No no, you're trying to twist it to suggest that VAR is allowed to do something it can't. According to them, accoridng to their design of the system where they've very clearly laid out the 4 scenarios in which VAR can intervene.
Don't let VAR (as a system) off the hook. Of course they should have been able to quickly give a free kick without needing to send the keeper off. Of course that woudl be the logical thing, but the point is that VAR is not logically and that it very clearly does not allow that to occur.
And what's annoying is that everyone deep down knows this, but yet they are foolishly pretending that this bottleneck doesn't exist.

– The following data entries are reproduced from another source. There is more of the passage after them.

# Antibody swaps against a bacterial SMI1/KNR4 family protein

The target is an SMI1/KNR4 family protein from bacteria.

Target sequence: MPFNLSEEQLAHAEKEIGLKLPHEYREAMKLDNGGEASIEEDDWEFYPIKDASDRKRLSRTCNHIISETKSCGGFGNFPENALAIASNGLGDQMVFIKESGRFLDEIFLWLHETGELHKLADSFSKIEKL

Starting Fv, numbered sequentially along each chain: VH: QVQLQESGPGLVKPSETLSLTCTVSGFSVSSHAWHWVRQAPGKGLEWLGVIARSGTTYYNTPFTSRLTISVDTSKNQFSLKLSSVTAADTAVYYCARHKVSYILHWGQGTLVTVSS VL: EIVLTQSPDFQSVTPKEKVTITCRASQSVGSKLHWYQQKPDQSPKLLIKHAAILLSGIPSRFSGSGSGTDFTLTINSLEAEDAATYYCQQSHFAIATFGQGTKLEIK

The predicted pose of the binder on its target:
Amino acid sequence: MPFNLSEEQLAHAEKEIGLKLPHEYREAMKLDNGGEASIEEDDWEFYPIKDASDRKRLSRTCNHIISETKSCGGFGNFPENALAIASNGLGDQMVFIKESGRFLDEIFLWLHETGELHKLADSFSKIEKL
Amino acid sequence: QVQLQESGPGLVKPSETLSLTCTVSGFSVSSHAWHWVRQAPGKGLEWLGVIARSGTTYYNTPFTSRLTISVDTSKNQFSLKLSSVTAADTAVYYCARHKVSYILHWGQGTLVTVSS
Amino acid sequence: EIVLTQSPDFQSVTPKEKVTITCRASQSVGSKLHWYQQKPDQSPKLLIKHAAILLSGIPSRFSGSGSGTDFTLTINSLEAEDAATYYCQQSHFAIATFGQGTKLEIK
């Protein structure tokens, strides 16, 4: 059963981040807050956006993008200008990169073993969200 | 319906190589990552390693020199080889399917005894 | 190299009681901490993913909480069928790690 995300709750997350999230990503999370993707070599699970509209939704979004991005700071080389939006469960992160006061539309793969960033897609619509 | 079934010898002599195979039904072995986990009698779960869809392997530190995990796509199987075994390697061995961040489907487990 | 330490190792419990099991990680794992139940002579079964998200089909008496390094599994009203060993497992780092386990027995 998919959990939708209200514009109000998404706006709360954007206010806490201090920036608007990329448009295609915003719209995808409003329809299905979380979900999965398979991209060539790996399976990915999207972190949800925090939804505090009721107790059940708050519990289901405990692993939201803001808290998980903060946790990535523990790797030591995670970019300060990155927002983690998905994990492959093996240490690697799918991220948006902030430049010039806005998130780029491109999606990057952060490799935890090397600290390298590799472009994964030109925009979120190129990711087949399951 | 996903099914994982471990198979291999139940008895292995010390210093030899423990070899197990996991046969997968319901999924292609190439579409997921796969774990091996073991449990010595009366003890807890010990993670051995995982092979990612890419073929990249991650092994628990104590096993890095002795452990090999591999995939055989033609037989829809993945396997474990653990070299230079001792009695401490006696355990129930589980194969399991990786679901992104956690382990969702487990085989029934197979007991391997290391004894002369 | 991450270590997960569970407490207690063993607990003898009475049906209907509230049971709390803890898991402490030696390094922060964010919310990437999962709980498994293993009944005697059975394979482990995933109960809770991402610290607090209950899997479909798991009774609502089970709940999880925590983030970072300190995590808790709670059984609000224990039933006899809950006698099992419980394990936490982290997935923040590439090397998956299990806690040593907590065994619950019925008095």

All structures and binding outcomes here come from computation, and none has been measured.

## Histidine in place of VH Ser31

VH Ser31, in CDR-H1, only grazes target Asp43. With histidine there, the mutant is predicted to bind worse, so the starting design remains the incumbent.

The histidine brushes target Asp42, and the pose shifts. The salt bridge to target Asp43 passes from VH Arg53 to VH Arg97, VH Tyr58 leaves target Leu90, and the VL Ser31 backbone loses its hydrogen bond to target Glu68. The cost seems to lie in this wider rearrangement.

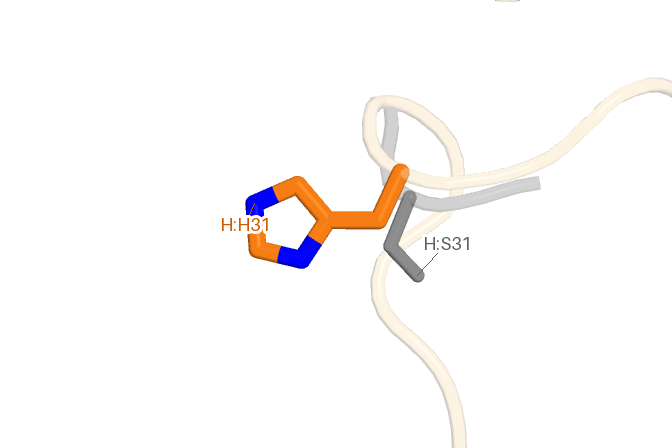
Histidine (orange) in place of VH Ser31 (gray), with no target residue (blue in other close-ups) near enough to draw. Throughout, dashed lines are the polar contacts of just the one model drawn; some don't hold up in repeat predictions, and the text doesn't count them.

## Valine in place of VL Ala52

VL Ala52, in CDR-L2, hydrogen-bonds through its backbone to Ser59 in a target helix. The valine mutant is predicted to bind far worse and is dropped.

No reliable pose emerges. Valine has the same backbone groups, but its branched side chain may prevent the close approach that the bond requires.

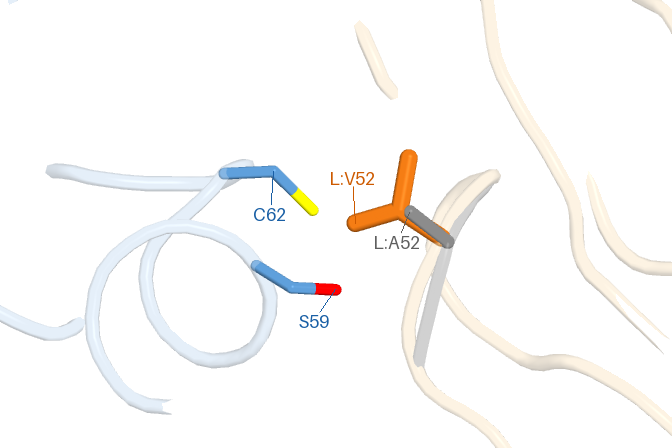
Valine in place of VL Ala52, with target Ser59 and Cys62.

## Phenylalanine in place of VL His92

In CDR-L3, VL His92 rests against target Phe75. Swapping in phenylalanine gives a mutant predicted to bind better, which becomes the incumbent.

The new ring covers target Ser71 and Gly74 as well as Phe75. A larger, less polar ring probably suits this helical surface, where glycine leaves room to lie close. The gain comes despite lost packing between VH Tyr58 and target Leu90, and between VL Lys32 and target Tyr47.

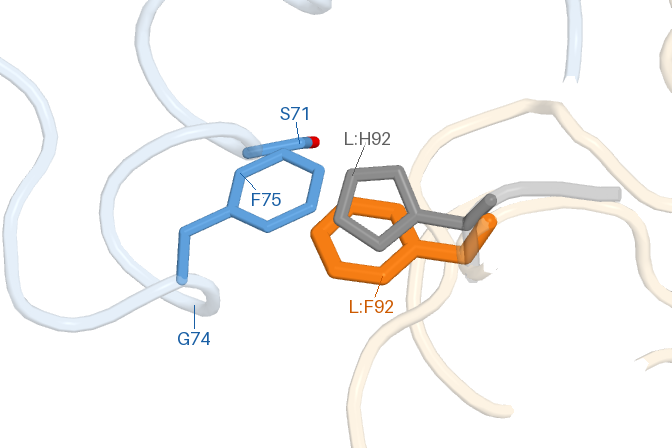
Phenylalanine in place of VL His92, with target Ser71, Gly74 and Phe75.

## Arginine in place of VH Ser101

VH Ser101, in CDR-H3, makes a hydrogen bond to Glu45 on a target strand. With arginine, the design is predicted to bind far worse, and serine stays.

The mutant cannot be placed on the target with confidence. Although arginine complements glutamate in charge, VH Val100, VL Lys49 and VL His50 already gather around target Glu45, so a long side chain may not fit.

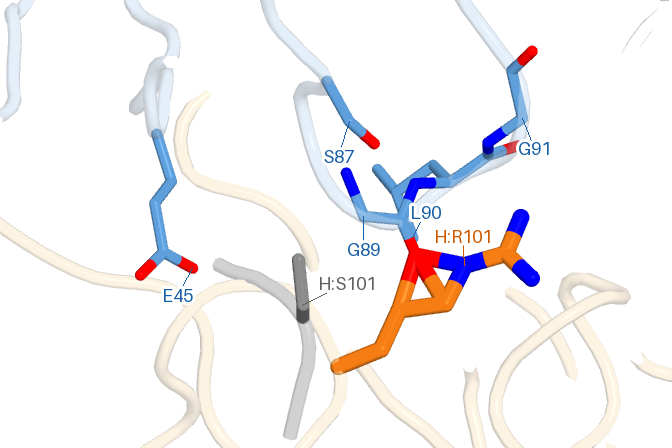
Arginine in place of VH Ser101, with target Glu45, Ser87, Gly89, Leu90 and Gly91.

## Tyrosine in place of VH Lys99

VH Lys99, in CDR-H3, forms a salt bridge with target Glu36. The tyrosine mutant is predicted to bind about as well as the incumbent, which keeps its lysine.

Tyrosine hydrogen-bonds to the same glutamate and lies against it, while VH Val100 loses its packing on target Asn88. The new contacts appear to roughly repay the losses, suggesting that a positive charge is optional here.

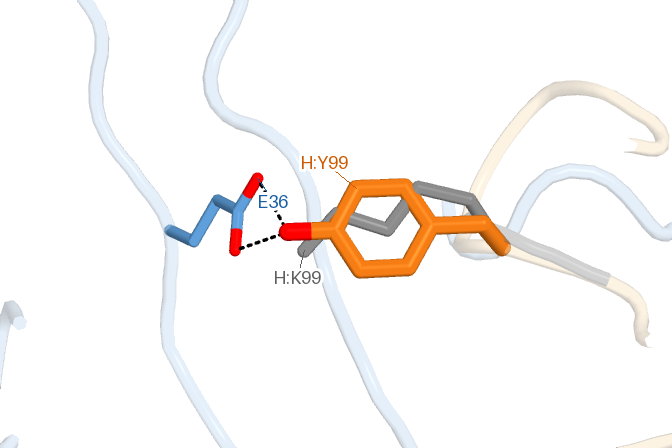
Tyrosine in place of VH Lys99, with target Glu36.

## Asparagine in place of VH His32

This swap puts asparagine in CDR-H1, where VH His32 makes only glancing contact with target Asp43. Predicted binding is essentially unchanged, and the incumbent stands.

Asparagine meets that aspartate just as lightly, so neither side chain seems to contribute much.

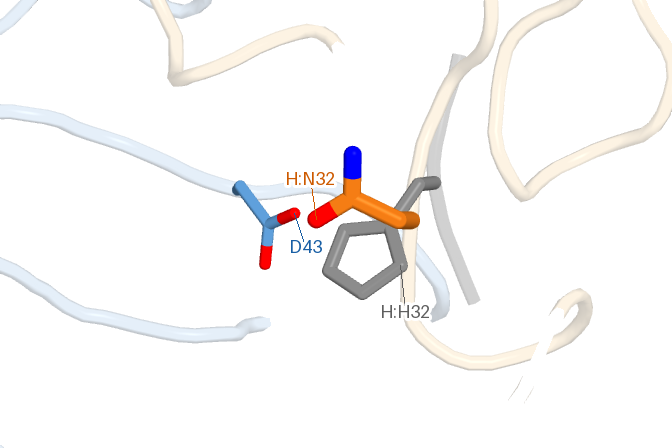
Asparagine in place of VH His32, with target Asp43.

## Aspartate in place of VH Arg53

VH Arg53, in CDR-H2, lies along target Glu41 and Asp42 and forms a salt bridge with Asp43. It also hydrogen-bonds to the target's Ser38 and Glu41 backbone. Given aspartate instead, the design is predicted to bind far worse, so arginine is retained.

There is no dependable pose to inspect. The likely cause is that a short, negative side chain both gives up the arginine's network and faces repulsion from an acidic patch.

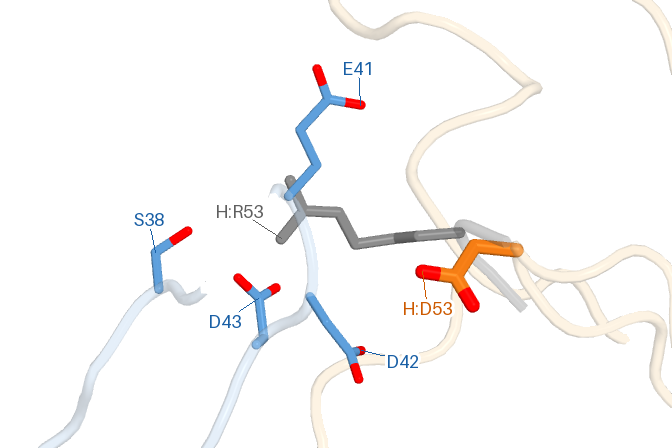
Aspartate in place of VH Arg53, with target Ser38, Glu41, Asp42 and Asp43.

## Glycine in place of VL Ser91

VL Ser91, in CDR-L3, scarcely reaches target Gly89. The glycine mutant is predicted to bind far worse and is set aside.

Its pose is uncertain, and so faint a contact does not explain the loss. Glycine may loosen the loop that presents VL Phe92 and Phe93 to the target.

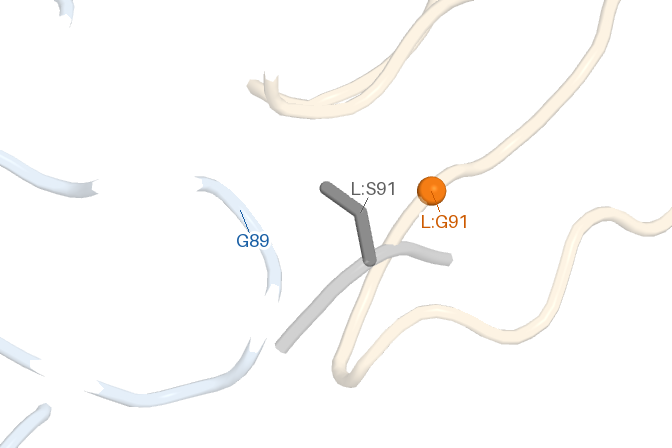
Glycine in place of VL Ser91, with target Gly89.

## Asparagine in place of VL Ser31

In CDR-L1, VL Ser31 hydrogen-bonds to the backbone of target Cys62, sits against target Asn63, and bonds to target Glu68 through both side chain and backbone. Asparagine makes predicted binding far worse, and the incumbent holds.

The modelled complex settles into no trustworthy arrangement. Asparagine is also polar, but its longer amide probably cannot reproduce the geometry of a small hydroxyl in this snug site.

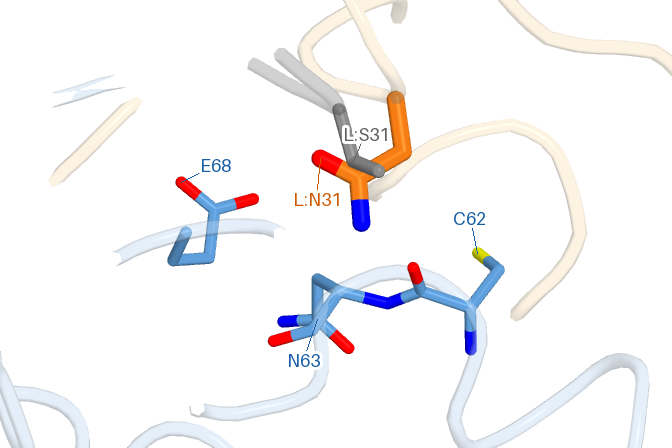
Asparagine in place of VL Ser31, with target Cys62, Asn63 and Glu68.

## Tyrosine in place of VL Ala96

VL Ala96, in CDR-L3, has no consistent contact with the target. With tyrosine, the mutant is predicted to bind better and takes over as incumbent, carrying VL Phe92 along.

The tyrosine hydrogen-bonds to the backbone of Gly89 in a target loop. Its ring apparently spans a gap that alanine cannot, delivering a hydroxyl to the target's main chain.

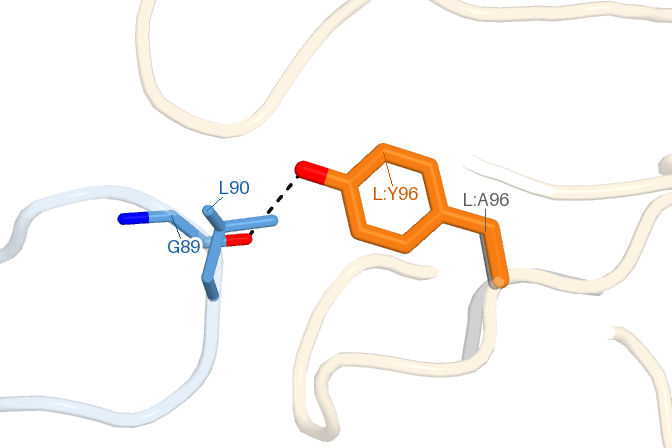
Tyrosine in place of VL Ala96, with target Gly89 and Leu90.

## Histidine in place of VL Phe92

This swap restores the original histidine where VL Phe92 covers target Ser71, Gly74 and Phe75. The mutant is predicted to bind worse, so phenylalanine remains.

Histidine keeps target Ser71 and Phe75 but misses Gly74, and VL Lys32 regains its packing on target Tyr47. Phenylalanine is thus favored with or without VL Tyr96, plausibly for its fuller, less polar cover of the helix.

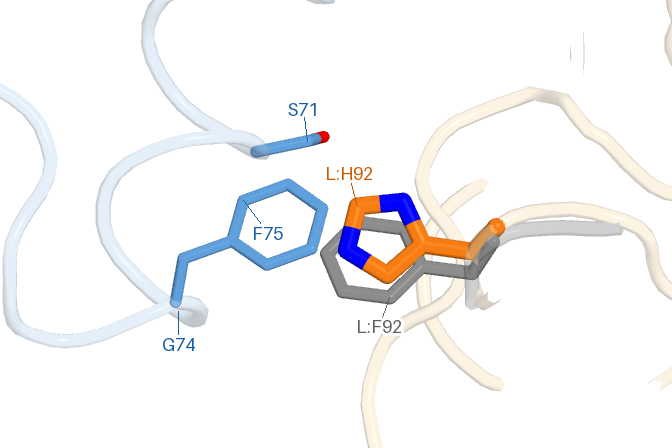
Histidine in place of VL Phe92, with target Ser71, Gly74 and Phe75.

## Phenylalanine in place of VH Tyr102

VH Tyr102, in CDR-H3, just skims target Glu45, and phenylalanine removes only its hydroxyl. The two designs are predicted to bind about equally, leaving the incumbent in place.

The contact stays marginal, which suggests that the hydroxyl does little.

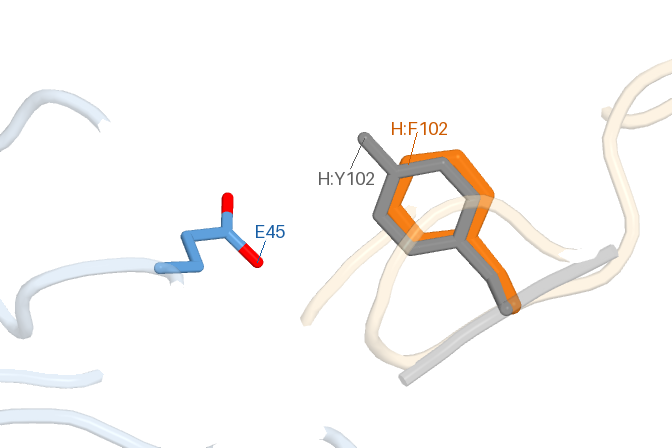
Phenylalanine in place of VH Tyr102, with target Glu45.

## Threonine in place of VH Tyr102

If you genuinely believe that the keeper should have been sent off for that, I disagree, but fair play to you. It's certainly an arguable position. But the largely point is that for one reason or another, and I think I've explained quite accurately why they were unable to correct that decision. They were unwilling to issue a red card for that due to as I so eloquently outlined, due to his close proximity to the edge of the box. Like many things with VAR, ther'es a tendency to ignore the elephant in the room. There should be a loophole needed to as you've outlined, to pretend to look into a red card offense to get in the VAR reviewing "door" so to speak and then be allowed to issue something less than a red if advisable. And I would agree that sounds logical, but as I pointed out, they are technically not allowed to do that, and for good reason. Because they did that for a reason, to maintain a high threshold on what can be reviewed and acted upon, otherwise we'd have a hideous amount of reviews for all kinds of things outside the box.